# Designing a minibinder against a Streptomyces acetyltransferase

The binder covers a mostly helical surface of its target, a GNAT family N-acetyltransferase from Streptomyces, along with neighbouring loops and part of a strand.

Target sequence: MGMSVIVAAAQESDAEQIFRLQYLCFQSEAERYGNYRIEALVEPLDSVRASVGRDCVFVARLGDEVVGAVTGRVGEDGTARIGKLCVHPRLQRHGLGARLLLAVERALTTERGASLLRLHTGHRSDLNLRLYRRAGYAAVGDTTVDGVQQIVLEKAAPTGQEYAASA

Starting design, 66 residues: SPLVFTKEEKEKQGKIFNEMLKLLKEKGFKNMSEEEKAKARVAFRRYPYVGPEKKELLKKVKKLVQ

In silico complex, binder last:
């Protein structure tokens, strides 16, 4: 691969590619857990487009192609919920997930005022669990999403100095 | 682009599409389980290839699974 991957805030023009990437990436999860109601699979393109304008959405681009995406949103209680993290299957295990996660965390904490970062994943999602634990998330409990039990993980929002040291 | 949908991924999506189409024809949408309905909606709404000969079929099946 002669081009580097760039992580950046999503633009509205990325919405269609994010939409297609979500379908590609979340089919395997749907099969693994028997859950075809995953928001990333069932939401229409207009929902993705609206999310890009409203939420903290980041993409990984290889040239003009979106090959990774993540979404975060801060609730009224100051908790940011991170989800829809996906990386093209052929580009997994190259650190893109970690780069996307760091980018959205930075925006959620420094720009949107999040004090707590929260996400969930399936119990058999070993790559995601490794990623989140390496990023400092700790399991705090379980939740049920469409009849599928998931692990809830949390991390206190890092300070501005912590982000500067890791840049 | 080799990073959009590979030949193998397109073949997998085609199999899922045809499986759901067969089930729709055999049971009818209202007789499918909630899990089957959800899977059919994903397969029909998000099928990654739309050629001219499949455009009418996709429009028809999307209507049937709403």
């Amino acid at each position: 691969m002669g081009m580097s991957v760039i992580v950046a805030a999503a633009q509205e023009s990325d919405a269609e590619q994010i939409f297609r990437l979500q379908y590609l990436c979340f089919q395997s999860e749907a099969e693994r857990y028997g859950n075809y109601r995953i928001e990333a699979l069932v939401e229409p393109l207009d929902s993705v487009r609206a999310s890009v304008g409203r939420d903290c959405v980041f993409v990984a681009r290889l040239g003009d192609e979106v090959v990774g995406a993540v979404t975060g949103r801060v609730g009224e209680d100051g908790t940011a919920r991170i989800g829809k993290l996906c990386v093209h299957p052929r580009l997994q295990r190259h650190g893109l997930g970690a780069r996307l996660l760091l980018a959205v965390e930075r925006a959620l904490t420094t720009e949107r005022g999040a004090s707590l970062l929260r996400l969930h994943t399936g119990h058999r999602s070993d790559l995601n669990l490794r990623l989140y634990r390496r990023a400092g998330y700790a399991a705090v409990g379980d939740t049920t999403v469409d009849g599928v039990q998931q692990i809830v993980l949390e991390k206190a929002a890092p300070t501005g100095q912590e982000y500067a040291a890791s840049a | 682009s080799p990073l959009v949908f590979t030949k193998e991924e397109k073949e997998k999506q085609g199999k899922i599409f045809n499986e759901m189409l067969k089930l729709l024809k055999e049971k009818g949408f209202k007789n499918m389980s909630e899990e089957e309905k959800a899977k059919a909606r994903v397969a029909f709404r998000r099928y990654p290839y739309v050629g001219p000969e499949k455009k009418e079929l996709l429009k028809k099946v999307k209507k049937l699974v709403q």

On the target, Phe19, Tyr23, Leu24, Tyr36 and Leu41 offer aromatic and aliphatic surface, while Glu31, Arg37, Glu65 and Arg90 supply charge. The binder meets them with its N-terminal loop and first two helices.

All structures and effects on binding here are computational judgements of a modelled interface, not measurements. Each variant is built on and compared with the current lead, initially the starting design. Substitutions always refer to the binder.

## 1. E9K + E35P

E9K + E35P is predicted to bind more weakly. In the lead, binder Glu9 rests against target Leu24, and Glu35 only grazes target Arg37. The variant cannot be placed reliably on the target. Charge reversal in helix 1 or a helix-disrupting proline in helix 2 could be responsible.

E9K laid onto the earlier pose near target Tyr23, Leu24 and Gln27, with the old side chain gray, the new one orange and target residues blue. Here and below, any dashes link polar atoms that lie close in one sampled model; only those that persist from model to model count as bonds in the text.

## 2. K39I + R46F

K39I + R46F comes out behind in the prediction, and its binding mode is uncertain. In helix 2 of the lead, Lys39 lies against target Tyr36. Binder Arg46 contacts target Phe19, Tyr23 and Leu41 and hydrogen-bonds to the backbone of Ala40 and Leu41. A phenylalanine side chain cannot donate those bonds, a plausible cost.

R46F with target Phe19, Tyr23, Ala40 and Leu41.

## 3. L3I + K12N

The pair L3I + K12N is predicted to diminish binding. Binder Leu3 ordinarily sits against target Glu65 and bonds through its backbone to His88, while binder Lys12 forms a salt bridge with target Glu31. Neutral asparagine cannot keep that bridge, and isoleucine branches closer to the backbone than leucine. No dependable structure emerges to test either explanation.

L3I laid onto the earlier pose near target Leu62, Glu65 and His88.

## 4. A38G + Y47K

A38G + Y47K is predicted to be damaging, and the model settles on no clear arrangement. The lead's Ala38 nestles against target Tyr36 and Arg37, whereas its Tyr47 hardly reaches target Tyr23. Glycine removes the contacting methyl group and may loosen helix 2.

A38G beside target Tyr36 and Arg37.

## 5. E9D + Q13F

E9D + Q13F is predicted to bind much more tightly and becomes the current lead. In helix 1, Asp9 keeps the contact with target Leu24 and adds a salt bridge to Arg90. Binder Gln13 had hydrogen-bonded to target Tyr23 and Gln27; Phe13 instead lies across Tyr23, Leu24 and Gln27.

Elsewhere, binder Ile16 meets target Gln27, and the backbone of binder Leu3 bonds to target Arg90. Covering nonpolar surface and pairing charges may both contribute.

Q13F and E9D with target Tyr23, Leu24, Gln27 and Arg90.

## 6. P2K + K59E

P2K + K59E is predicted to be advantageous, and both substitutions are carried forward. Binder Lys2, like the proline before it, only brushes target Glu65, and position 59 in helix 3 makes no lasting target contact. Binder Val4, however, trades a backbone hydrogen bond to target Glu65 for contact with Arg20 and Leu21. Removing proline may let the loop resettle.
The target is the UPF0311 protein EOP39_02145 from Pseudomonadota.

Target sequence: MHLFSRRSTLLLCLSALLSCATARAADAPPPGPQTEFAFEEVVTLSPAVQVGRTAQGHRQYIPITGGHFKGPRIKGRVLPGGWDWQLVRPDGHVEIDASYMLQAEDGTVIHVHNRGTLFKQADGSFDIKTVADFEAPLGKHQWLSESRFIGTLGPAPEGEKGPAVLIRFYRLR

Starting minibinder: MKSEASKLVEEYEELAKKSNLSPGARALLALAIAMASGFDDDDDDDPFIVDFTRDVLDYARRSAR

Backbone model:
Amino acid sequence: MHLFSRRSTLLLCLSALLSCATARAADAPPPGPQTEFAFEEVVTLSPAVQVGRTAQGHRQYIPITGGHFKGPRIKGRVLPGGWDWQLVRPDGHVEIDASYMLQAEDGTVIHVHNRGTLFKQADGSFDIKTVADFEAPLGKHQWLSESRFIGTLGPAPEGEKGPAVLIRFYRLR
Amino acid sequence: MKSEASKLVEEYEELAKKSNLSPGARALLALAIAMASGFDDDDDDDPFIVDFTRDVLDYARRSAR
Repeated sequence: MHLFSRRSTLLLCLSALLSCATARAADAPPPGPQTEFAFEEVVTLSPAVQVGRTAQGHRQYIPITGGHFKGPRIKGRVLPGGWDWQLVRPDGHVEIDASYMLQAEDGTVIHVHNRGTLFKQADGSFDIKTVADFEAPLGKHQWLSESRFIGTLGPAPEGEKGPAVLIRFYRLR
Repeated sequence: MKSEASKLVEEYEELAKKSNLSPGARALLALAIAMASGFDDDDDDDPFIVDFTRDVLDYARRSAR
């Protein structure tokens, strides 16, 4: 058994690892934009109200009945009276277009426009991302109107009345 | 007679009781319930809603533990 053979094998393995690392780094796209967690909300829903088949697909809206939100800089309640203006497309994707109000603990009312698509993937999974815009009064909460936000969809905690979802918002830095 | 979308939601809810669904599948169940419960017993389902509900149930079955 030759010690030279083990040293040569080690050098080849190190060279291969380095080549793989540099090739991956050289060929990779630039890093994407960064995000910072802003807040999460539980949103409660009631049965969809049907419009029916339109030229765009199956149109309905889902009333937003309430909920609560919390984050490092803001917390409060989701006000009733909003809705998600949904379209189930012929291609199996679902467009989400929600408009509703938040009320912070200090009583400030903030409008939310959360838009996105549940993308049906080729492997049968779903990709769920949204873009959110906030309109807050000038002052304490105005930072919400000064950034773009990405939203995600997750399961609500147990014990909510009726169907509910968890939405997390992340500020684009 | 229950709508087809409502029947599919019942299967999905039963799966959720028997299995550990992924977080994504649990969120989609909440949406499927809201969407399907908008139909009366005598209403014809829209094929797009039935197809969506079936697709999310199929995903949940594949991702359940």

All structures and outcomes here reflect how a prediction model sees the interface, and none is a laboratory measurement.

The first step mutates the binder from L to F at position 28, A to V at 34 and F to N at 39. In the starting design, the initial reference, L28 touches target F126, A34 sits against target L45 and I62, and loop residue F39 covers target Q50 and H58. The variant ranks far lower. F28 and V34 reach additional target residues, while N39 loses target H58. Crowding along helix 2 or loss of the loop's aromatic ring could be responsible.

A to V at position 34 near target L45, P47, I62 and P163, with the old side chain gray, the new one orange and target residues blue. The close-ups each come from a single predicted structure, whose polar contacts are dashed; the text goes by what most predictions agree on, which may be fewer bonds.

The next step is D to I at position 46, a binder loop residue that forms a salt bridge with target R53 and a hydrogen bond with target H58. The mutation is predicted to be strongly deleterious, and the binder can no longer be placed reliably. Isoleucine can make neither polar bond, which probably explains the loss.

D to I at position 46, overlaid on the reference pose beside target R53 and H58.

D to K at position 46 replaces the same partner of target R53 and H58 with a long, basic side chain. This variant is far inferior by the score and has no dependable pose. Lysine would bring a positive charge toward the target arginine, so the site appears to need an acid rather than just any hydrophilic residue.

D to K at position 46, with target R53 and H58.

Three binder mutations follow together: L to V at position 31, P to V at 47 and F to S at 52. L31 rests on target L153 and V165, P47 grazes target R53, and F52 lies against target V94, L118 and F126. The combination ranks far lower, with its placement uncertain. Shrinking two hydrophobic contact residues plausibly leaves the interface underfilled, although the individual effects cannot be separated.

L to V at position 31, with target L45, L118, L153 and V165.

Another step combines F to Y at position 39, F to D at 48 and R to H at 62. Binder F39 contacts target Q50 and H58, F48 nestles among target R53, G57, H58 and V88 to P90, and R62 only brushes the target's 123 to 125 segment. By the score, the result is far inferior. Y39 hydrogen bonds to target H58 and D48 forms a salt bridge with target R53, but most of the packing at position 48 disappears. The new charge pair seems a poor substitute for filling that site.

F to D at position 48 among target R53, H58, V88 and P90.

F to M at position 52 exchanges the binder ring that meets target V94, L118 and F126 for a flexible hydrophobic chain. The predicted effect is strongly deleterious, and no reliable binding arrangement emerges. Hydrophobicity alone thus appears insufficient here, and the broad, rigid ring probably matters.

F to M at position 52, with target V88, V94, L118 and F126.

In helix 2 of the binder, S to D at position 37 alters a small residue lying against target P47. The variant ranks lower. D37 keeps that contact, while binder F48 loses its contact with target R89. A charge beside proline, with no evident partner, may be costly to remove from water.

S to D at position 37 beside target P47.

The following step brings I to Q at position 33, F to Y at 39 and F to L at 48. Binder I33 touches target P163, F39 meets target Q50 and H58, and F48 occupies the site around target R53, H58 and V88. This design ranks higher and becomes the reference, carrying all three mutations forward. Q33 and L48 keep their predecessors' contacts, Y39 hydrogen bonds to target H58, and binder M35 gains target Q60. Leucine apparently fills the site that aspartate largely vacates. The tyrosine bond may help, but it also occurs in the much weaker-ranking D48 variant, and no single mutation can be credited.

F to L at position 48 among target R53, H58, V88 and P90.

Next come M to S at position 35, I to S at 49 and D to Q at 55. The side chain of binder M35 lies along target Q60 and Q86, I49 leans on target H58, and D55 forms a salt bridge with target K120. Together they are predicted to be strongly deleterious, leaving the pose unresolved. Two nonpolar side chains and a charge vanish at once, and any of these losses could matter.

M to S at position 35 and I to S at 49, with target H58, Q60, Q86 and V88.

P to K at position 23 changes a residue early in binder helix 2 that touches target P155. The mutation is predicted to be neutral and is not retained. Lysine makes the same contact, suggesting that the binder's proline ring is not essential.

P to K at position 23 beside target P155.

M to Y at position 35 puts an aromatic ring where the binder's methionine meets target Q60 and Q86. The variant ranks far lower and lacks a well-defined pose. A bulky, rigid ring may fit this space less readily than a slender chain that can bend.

=== PROBLEM DETAILS ===
If a line in the records holds the string "minibinder", copy it.

=== RESPONSE AREA ===
# Designing a minibinder against a Streptomyces acetyltransferase
Starting minibinder: MKSEASKLVEEYEELAKKSNLSPGARALLALAIAMASGFDDDDDDDPFIVDFTRDVLDYARRSAR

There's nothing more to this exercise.